** Extracted records follows **
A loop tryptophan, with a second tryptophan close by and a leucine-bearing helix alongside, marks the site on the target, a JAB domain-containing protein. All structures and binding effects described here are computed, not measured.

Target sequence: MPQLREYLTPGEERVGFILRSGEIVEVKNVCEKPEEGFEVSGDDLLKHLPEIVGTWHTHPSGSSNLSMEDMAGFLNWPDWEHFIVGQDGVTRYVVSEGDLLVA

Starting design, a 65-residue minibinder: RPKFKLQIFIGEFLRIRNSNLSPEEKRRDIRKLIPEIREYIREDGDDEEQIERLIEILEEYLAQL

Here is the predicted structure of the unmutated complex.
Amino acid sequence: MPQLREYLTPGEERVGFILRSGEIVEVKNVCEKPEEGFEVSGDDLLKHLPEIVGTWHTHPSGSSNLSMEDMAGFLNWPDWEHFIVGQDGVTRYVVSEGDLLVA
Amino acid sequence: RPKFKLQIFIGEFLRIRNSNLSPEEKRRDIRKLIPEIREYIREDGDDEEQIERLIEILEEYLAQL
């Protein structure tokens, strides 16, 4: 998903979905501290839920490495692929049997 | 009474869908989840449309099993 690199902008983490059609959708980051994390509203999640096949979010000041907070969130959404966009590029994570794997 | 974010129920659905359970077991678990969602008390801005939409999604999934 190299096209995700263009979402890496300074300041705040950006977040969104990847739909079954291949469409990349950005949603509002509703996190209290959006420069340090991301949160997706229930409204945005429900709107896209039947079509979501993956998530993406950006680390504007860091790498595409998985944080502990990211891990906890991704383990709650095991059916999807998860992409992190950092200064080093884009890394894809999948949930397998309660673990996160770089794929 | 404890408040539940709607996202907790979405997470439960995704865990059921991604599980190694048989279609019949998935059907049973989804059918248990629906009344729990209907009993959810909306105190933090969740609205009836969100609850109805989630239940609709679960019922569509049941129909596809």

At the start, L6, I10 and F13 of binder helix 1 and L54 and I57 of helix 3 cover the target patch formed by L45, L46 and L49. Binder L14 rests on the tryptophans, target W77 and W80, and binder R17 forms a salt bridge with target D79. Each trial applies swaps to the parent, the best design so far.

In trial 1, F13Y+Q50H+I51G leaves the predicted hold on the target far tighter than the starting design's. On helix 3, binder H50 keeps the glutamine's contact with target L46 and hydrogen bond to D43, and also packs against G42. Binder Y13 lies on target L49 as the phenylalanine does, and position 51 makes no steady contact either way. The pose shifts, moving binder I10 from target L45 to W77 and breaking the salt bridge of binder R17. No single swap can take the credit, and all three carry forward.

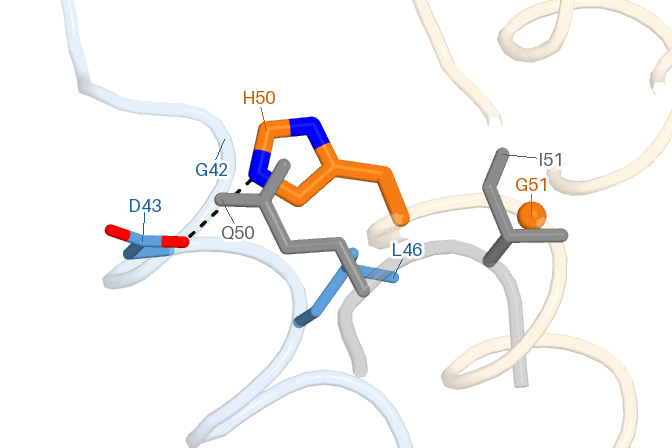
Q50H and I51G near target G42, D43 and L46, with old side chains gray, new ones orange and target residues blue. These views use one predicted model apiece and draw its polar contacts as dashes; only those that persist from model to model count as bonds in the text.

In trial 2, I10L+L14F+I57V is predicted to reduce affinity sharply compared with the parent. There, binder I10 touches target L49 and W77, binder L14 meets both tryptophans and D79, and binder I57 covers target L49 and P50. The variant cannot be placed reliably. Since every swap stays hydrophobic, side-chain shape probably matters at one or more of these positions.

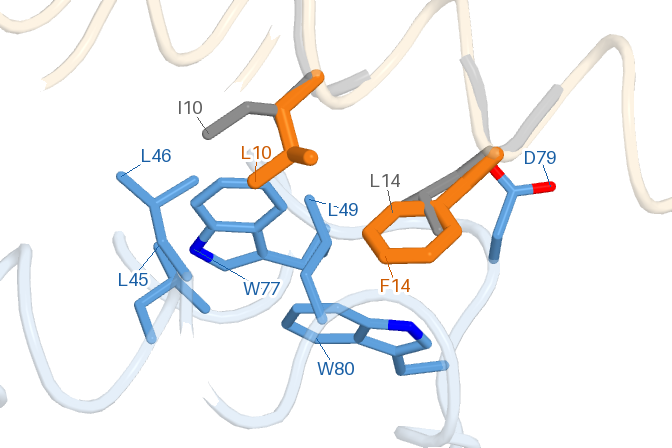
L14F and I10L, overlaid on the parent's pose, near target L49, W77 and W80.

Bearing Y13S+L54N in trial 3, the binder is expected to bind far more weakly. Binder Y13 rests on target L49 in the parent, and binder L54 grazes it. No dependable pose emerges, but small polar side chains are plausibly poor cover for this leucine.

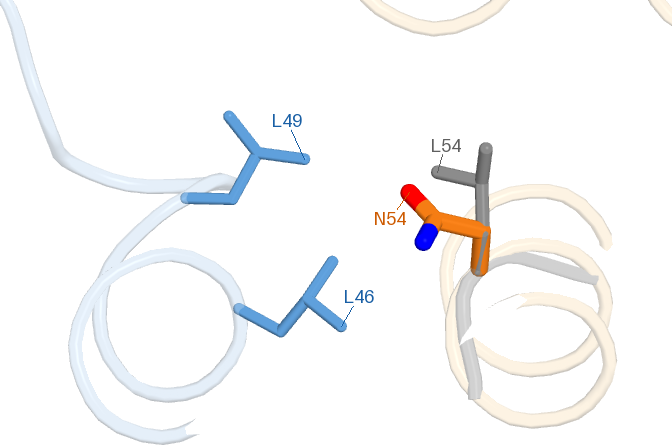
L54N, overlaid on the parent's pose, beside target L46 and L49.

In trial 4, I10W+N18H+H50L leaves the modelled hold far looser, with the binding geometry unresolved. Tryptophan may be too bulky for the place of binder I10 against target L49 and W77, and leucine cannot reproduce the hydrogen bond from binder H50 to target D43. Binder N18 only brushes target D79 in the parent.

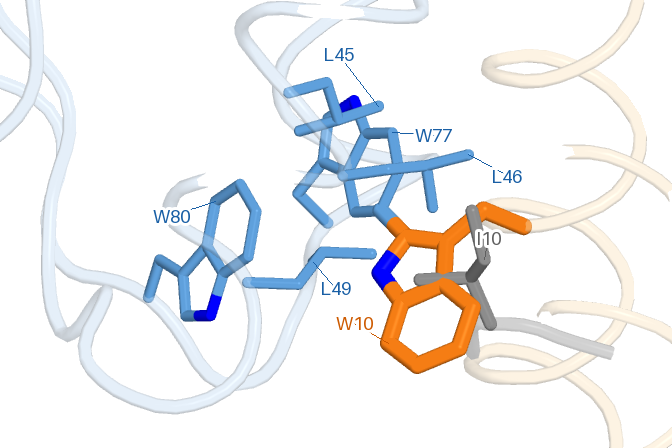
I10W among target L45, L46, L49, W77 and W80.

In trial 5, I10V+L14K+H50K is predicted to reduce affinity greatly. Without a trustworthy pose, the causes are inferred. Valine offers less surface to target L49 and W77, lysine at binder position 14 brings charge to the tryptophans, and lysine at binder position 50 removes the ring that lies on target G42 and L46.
** End of Extracted records **
Work order. Set the lines down exactly, from the first line of the records to the line where "At the start, L6, I10" appears, with both ends kept.

Solution to this problem.
A loop tryptophan, with a second tryptophan close by and a leucine-bearing helix alongside, marks the site on the target, a JAB domain-containing protein. All structures and binding effects described here are computed, not measured.

Target sequence: MPQLREYLTPGEERVGFILRSGEIVEVKNVCEKPEEGFEVSGDDLLKHLPEIVGTWHTHPSGSSNLSMEDMAGFLNWPDWEHFIVGQDGVTRYVVSEGDLLVA

Starting design, a 65-residue minibinder: RPKFKLQIFIGEFLRIRNSNLSPEEKRRDIRKLIPEIREYIREDGDDEEQIERLIEILEEYLAQL

Here is the predicted structure of the unmutated complex.
Amino acid sequence: MPQLREYLTPGEERVGFILRSGEIVEVKNVCEKPEEGFEVSGDDLLKHLPEIVGTWHTHPSGSSNLSMEDMAGFLNWPDWEHFIVGQDGVTRYVVSEGDLLVA
Amino acid sequence: RPKFKLQIFIGEFLRIRNSNLSPEEKRRDIRKLIPEIREYIREDGDDEEQIERLIEILEEYLAQL
């Protein structure tokens, strides 16, 4: 998903979905501290839920490495692929049997 | 009474869908989840449309099993 690199902008983490059609959708980051994390509203999640096949979010000041907070969130959404966009590029994570794997 | 974010129920659905359970077991678990969602008390801005939409999604999934 190299096209995700263009979402890496300074300041705040950006977040969104990847739909079954291949469409990349950005949603509002509703996190209290959006420069340090991301949160997706229930409204945005429900709107896209039947079509979501993956998530993406950006680390504007860091790498595409998985944080502990990211891990906890991704383990709650095991059916999807998860992409992190950092200064080093884009890394894809999948949930397998309660673990996160770089794929 | 404890408040539940709607996202907790979405997470439960995704865990059921991604599980190694048989279609019949998935059907049973989804059918248990629906009344729990209907009993959810909306105190933090969740609205009836969100609850109805989630239940609709679960019922569509049941129909596809």

At the start, L6, I10 and F13 of binder helix 1 and L54 and I57 of helix 3 cover the target patch formed by L45, L46 and L49. Binder L14 rests on the tryptophans, target W77 and W80, and binder R17 forms a salt bridge with target D79. Each trial applies swaps to the parent, the best design so far.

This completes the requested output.